Despite claims of outdated vehicles, part of the fleet was relatively new, having served only 3–7 years and most trolleybuses were built in 1995–1996, had a national standard of 10 years of service and could run at 50 km/h. 350 trolleybuses would be sold to other cities, such as Harbin and Zhengzhou. There was support for this government plan to demolish trolleybuses, as the government had for many years provided insufficient maintenance to the contact network, which led to citizens believing that the trolleybus was indeed an inefficient mode of transport with the trolley poles constantly disconnecting showing its apparent inefficiency. Trolleybuses were similarly poorly maintained, due to the operational model where trolleybuses were leased to drivers, which encouraged drivers not to send their vehicles to major overhauls, and with the insufficient repairs conducted by drivers, trolleybuses usually ran at slow speeds with faults that contributed to the negatives perceived by citizens, though initially, the plan was well received in improving efficiency. Through the 'Electricity to Gas' program, the city administration was able to receive funding from higher up and would allow an increase in income.

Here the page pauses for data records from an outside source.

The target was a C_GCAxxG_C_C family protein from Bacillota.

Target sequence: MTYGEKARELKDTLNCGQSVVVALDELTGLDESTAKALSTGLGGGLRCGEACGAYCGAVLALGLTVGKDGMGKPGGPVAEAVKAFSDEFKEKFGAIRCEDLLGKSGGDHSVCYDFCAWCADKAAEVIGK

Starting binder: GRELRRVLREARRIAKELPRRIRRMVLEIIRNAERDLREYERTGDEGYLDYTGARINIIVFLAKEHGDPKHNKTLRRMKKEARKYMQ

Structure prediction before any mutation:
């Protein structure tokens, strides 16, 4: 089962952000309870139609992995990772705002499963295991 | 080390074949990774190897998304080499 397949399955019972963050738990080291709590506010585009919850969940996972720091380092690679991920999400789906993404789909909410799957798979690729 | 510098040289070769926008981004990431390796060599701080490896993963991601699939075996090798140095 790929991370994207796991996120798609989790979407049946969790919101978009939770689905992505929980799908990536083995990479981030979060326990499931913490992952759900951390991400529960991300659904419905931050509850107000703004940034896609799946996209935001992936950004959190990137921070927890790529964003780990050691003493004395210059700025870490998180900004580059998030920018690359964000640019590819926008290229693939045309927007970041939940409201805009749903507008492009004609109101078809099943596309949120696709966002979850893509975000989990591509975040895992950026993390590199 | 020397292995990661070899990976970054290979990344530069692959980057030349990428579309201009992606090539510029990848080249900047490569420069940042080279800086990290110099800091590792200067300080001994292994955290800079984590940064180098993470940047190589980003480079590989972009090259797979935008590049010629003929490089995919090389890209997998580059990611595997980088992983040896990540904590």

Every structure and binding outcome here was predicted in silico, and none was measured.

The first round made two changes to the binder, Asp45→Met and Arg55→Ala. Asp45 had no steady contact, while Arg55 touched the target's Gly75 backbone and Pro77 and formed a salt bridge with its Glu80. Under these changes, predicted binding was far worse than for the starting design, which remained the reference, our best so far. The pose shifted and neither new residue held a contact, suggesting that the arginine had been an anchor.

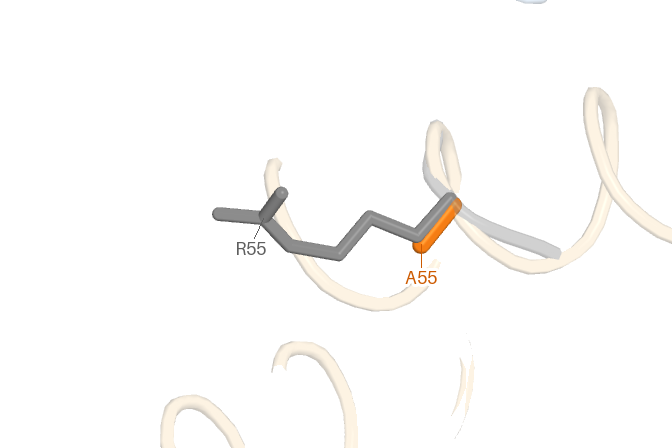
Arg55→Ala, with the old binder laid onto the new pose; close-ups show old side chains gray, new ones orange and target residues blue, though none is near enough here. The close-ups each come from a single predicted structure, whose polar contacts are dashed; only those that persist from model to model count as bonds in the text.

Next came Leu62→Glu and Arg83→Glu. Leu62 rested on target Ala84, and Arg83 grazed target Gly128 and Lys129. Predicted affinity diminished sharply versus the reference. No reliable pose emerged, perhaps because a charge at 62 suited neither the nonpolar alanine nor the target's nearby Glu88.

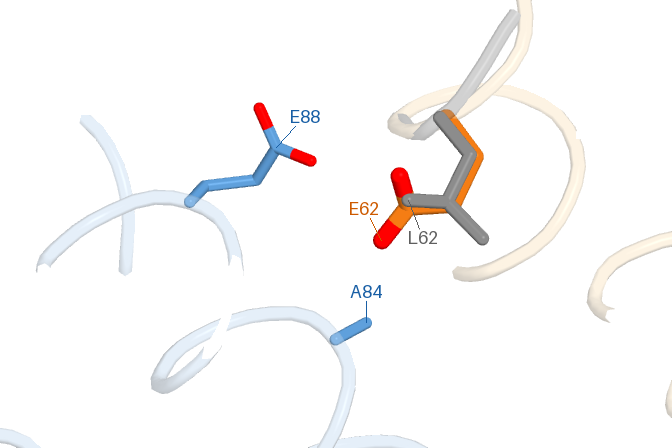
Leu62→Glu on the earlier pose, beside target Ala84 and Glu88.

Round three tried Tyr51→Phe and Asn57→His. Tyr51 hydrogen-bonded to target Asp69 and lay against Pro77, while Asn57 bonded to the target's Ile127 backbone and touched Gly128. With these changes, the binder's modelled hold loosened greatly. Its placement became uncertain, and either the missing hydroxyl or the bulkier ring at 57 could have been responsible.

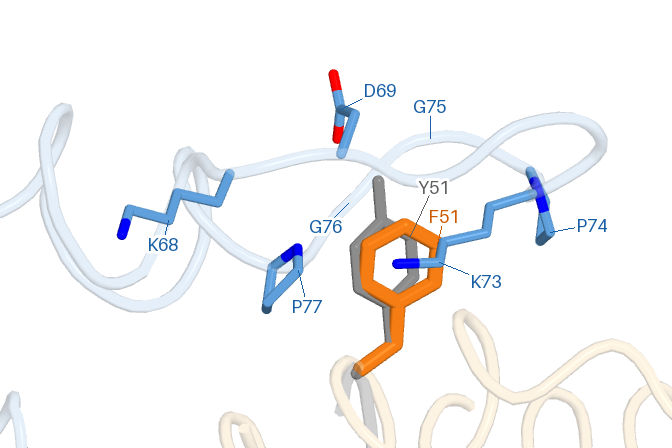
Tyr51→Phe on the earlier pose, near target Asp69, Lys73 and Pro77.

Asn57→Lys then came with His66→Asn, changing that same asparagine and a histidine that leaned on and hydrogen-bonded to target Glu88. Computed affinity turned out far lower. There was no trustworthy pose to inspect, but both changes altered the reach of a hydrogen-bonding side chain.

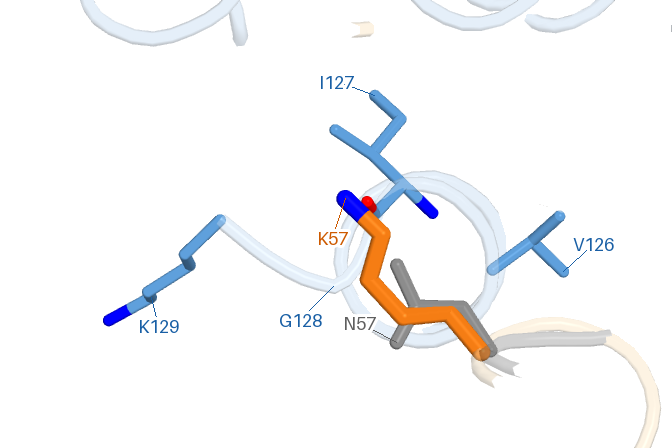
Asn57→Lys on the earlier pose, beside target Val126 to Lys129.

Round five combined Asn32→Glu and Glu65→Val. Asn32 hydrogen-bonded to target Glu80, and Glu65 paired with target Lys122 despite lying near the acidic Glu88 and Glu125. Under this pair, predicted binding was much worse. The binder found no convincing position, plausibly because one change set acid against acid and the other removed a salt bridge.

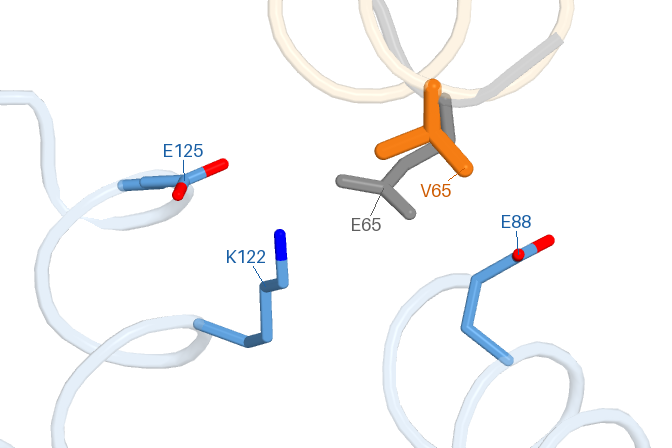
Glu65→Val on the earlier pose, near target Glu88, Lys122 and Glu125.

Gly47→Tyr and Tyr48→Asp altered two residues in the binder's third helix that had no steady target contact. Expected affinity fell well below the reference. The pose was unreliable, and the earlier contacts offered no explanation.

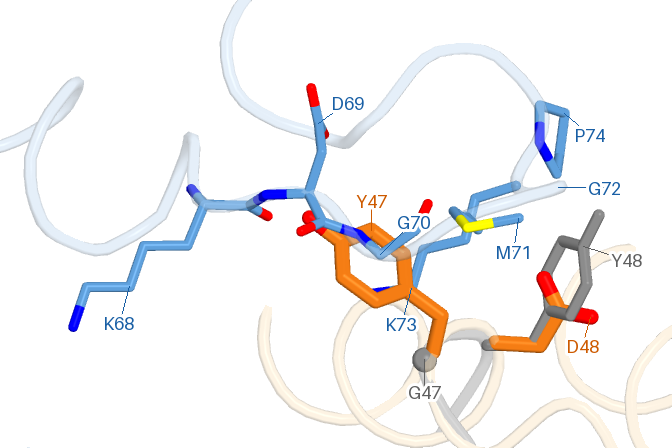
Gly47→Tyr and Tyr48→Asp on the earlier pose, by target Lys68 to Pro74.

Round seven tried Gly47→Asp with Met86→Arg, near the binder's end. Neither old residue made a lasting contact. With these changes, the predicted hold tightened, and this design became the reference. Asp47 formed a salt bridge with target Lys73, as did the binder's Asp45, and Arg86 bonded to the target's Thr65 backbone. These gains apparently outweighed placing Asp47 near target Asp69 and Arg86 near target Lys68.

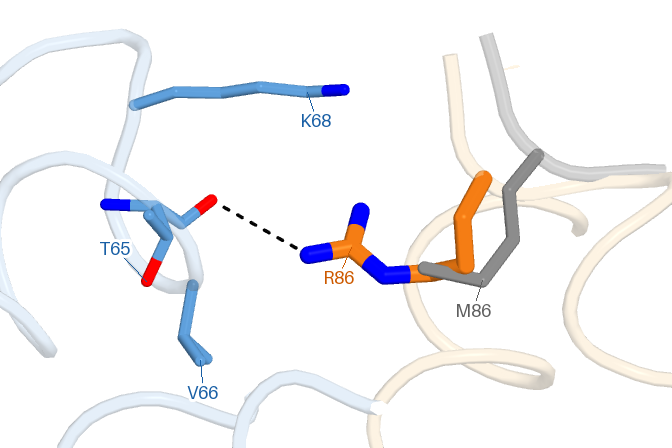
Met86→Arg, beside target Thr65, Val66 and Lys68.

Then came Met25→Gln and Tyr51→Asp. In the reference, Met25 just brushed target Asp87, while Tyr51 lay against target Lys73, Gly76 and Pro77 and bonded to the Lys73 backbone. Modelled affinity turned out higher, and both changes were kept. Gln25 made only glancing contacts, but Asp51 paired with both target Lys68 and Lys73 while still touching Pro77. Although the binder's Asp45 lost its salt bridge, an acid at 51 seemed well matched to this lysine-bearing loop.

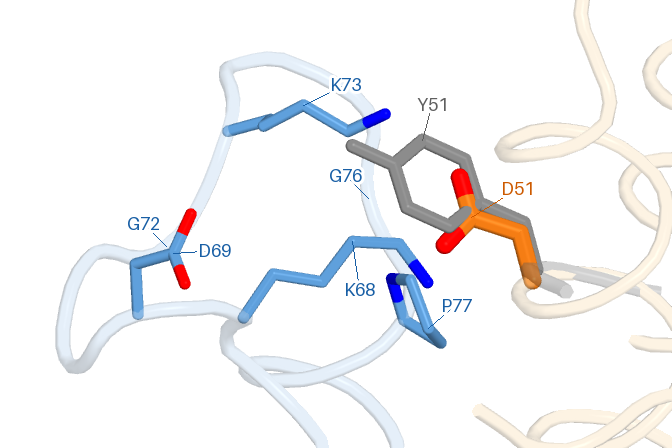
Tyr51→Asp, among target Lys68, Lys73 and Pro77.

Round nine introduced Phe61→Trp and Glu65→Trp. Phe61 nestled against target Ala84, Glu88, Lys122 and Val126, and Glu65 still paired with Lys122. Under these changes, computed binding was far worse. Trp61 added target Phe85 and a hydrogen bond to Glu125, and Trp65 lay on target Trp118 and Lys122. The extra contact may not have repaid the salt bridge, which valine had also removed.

The trolleybus was declared an obsolete form of transport and trolleybuses service in Shenyang ended at 22:30, 19 June 1999 when the last route 10 car terminated.

The mayor of Shenyang at the time was Mu Suixin, who in 2002 was sentenced to death sentence with reprieve over corruption. He was known for being aggressive in arguments and abusing his position of power. When debating about canceling the trolleybus, he strongly suggested a manager of city transportation to find the 'good' about converting to diesel buses, and not to list reasons why not to convert. Under his plan, the wide-reaching trolleybus network was replaced by 545 expensive buses, which contributed to worsening air quality in Shenyang. Although replacements were promised to be natural gas buses conforming to Euro emission standards, 80% were much more polluting diesel buses. On 10 October 2001, he was sentenced to death with reprieve with confiscation of all property, although he died of liver cancer in 2003.

Xia Renfan also played a role in the removal of the trolleybus; in the spring of 1998, he became the head of the transportation department of the city through bribing Mu Suixin with US$10000, 'resolving' the objections to his appointment by others in the transportation department and Mu Suixin, even though Mu Suixin had realised that his reputation was poor, was untrusted and was rejected numerous times by the city committee. Satisfied with the bribe, Mu Suixin bypassed the committee by moving the passenger transport company from being under the city transportation department to an enterprise directly controlled by the city. He allocated generous funds to Xia Renfan for the 'modification' to the trolleybus network. From then on, much of the funds were used on renting a total of 2078 Mu of land, supposedly for retirement. He also received bribes from a bus manufacturer in Nanjing of around 20000 RMB, as 'a gift from the factory'. On another occasion, a bribe of 100,000 RMB was given for the purchase of 200 buses. In total, through misuse of public funds, bribery and corruption, Xia Renfan had illegally received over 300,000,000 RMB. In 2003, he was sentenced by the Liaoning Higher People's Court to death, although in 2005 his sentenced was reduced by the Supreme People's Court to death sentence with reprieve because he reported another high-ranking official.

Although demolished for many years, the trolleybus still remains a widely known symbol of Shenyang.